Been reading Talk Talk by T.C. Boyle, still plodding through A Month of Sundays, not because I don't enjoy it but because the language is pretty thick and I have to have all of my wits about me (which doesn't happen often) in order to read it. On audiobook I've been listening to Good Omens, and I have a book of short stories by a Canadian author whose name I can't quite recall for the spare moments I have during a break at work or while I am waiting in the dentist's office.
Speaking of the dentist, I will be heading back there tomorrow to get my fancy new gold pirate caps. Fortunately the teeth are pretty far back, so I don't have to seek a career in rap just yet. For the past two weeks I have been living with a temporary wax cap fitted over both teeth. This is so that the dentist can send away the mold to get the caps made. The wax has been driving me insane. I popped it off within the first couple days, and have since been removing it every night to soak it in alcohol while I carefully brush the extremely sensitive teeth underneath. I have never looked so forward to a dentist's appointment as I am to the one tomorrow. The wax cap is going to be a lovely shade of purply black from the back to back wine tastings. I wonder what my Mormon dentist will think?

4 comments:

loobyloo said...

Oh to be in Essex! I'd volunteer for that gig!

It's very weird hearing Americans using the word "Essex". It's got particular resonances for English people. It means blank suburbia, new money, the moneyed working classes, lack of taste, hair drawn up severely on women's heads, cheap sportswear.

The last place you'd go to a wine show.

heybartender said...

Our Essex has most of that as well. The Inn where the show was held was lovely but very expensive, and it was across a highway from an outlet mall. (If you haven't seen one of those, you don't want to know what you're missing. And they're mostly located in blank suburbia.) The thing about Vermont is that there is almost no suburbia at all, and what little there is we manage to disguise with lots of trees.

Seriously though, no trouble with blogger? I am only able to access it by signing in as a commenter on other people's blogs.

loobyloo said...

Really? I don't use blogger (apart to comment on other people's blogspot blogs) so I don't know what's going on.

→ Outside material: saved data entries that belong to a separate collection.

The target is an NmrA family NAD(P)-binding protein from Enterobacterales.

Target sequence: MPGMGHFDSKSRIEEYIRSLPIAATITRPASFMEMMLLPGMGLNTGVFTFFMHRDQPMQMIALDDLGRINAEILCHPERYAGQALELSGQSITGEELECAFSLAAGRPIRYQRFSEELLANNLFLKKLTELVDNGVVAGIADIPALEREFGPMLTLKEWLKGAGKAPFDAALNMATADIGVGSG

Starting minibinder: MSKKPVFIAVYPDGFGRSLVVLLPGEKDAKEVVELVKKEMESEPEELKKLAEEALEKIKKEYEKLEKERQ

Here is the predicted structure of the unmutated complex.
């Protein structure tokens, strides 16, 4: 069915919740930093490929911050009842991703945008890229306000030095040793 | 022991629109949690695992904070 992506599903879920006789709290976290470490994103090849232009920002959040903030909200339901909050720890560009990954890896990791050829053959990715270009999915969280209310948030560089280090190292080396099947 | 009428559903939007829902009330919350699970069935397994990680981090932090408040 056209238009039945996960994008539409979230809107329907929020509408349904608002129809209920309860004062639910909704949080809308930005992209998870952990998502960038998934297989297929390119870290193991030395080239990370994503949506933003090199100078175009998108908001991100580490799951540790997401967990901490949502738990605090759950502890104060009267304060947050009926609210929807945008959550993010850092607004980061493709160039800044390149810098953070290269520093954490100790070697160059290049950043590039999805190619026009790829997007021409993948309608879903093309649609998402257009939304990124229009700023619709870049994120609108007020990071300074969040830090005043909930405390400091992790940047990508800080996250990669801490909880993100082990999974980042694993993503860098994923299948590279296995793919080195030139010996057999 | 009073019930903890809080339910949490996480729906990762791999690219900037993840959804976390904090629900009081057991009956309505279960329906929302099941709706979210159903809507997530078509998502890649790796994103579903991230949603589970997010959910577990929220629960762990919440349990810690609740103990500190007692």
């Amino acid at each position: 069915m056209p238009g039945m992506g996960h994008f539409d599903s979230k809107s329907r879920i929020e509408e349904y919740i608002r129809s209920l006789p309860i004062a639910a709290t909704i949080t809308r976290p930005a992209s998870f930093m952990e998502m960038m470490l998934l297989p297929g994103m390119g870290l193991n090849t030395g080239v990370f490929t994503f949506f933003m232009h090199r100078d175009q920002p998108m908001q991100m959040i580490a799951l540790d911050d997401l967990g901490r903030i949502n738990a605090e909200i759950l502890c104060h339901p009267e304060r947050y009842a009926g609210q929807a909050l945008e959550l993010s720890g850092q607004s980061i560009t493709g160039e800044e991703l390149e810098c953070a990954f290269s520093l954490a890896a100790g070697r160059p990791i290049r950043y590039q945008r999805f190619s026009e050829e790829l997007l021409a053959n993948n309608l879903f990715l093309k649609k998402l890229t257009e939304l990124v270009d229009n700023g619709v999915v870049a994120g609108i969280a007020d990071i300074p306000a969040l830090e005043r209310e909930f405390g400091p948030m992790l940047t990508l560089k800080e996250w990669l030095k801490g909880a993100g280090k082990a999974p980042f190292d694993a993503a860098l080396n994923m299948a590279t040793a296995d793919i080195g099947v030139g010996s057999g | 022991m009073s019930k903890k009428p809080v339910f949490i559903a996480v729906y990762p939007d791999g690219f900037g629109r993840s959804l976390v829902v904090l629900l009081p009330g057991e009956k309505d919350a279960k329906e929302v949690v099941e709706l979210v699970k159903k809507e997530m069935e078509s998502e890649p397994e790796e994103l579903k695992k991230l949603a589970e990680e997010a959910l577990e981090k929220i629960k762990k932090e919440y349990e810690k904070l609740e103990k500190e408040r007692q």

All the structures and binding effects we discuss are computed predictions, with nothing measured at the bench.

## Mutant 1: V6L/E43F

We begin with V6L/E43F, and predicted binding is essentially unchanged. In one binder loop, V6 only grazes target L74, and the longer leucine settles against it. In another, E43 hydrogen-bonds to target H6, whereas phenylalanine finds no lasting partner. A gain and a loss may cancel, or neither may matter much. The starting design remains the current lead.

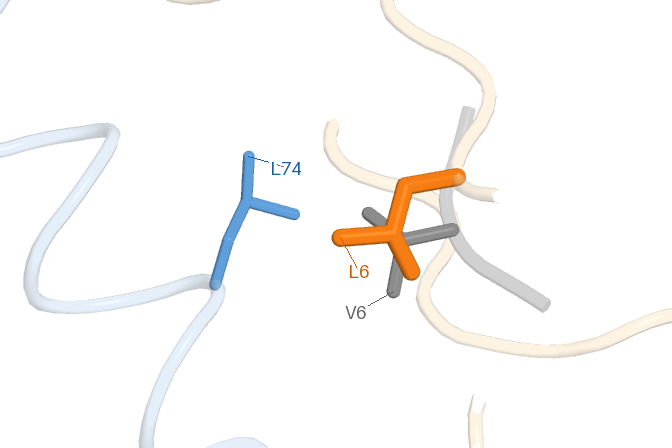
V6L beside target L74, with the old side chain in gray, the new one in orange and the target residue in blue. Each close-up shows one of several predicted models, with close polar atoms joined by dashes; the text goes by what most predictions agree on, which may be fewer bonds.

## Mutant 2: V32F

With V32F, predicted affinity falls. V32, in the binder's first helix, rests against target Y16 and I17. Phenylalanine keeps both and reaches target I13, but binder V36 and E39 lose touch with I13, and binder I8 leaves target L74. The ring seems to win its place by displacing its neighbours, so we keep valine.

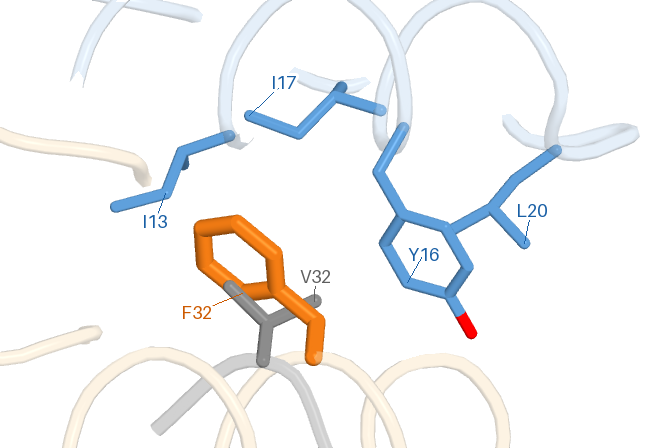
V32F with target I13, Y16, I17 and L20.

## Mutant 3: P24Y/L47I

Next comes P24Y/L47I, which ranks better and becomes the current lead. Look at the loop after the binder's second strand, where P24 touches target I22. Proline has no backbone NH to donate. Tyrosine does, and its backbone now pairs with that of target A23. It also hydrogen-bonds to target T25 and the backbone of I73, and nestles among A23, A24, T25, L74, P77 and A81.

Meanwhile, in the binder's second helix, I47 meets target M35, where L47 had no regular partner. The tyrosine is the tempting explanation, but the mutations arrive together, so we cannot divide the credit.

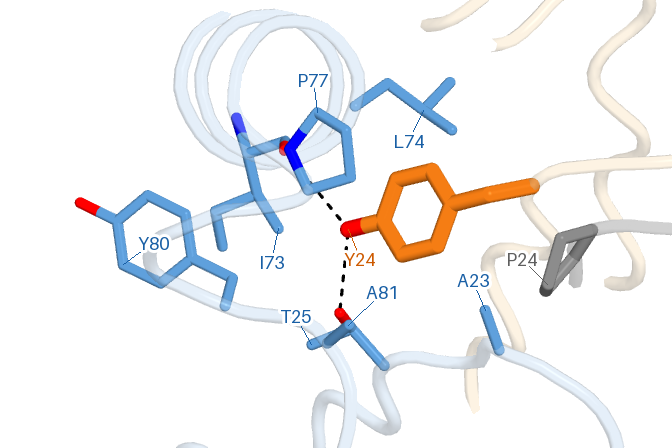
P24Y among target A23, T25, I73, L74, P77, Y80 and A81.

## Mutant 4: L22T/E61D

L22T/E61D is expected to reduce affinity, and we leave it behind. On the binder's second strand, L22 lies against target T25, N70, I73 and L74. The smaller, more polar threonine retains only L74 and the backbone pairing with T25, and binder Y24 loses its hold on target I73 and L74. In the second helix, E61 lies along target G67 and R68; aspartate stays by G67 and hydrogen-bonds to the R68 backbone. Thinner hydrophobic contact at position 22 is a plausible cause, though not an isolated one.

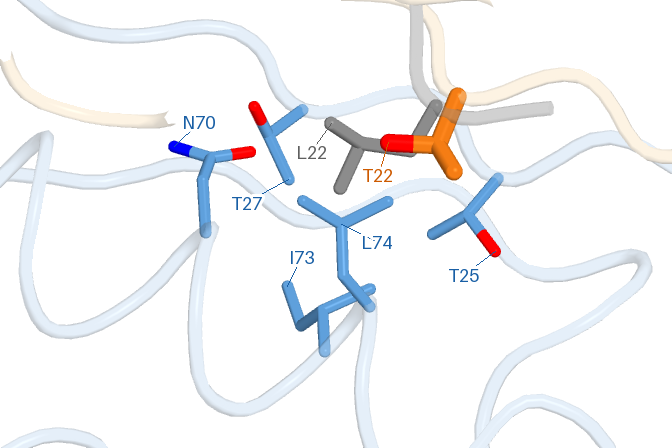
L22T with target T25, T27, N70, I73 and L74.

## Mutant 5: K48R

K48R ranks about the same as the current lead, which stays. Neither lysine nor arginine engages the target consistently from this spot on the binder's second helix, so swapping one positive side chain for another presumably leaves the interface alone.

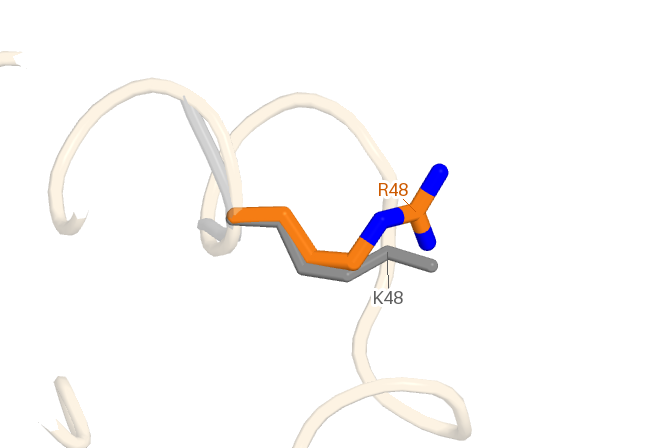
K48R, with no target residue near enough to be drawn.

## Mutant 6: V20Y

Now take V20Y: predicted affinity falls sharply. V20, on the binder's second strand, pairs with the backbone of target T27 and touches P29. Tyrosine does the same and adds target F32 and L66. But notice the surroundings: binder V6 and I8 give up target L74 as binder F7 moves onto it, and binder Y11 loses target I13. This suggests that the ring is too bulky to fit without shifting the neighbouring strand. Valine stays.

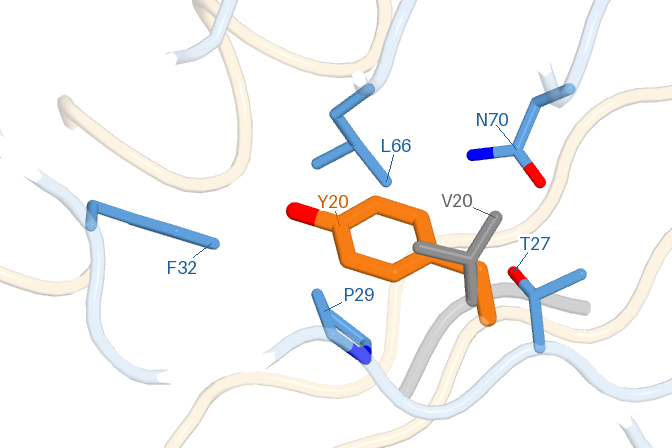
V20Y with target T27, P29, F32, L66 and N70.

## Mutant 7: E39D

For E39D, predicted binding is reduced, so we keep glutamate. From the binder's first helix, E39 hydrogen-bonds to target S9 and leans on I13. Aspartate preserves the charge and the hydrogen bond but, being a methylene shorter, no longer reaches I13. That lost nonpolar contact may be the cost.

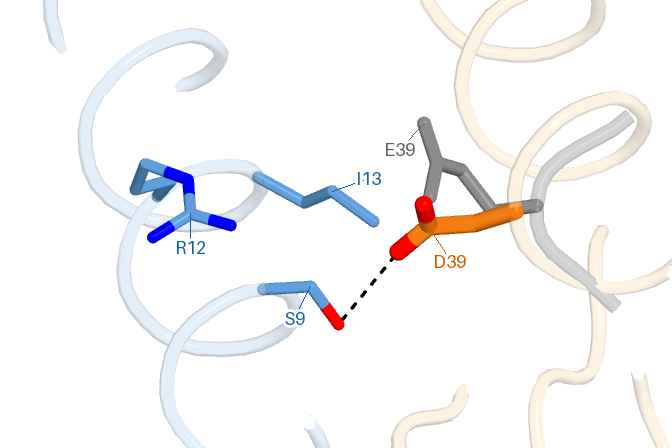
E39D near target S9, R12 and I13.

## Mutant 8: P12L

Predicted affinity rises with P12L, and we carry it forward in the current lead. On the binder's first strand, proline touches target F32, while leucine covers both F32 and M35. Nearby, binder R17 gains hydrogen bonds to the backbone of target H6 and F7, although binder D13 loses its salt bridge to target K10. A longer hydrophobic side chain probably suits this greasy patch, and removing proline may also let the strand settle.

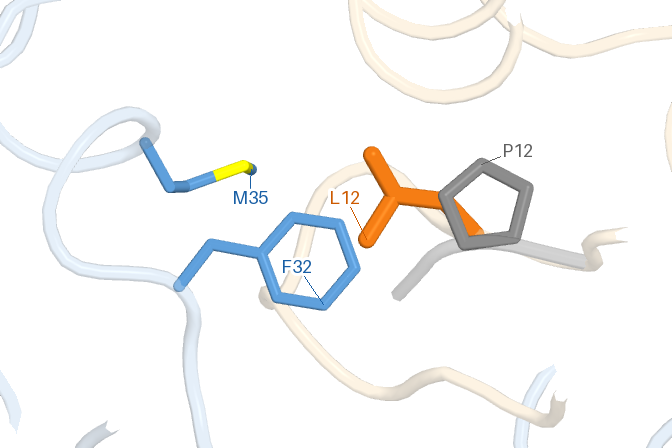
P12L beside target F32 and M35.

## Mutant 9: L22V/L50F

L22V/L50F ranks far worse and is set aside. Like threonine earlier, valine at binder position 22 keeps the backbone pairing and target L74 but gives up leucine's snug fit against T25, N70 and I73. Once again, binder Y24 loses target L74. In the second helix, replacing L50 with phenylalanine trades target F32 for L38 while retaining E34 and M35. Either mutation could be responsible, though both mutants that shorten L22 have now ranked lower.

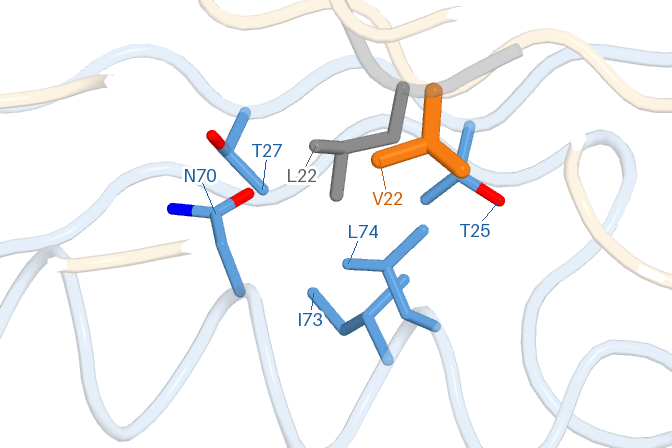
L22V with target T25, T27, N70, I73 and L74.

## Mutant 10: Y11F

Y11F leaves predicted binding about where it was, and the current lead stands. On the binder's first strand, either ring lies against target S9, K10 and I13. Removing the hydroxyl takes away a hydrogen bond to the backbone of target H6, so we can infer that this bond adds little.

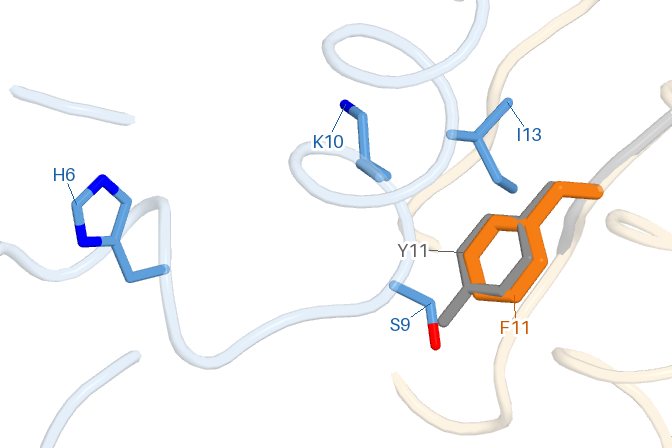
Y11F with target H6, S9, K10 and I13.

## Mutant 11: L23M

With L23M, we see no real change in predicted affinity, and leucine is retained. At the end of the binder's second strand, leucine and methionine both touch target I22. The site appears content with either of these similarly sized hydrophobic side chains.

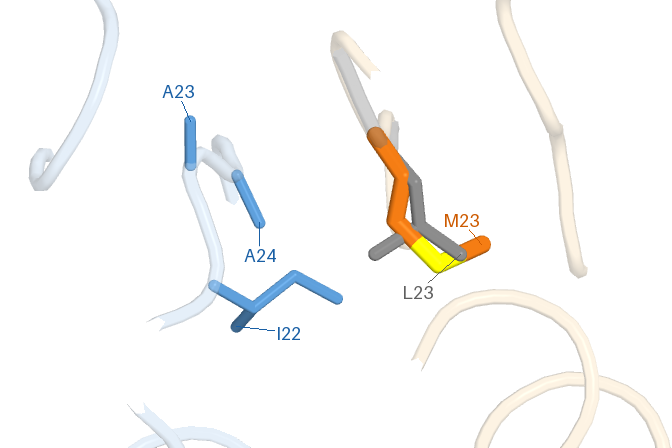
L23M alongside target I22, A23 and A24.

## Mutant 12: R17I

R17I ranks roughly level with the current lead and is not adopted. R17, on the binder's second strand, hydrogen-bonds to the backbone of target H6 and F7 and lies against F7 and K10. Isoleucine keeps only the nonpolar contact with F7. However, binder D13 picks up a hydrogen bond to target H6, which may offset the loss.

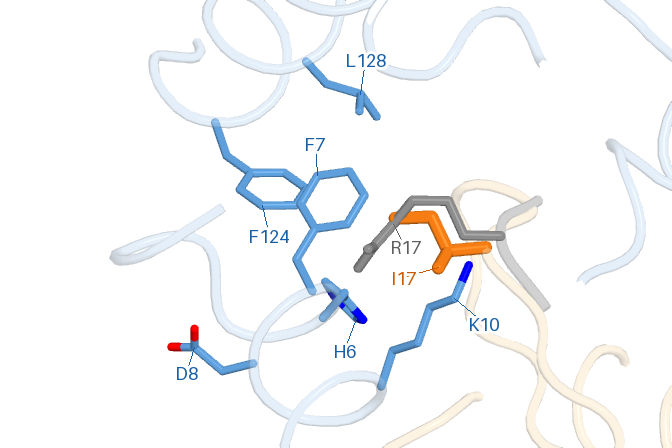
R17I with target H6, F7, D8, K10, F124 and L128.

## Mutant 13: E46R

I'd like the idea of concealing suburbia with trees. In parts of England you can see how the older suburbs were made to create the sense of a village. They failed, but in certain cases, made something else which I quite like to be honest, with characterful period architecture that was self-consciously modern. The newer ones that go up now tend to be private developments. The houses are tiny, cheaply built and appear to have been built by firms who haven't consulted an architectural historian.

heybartender said...

Those last developments you refer to are what we call subdivisions, or MacNeighborhoods. Our developers hardly consult a fucking real carpenter, much less an architectural historian. The result is predictably hideous, probably more so now that half of them are being abandoned due to our economy.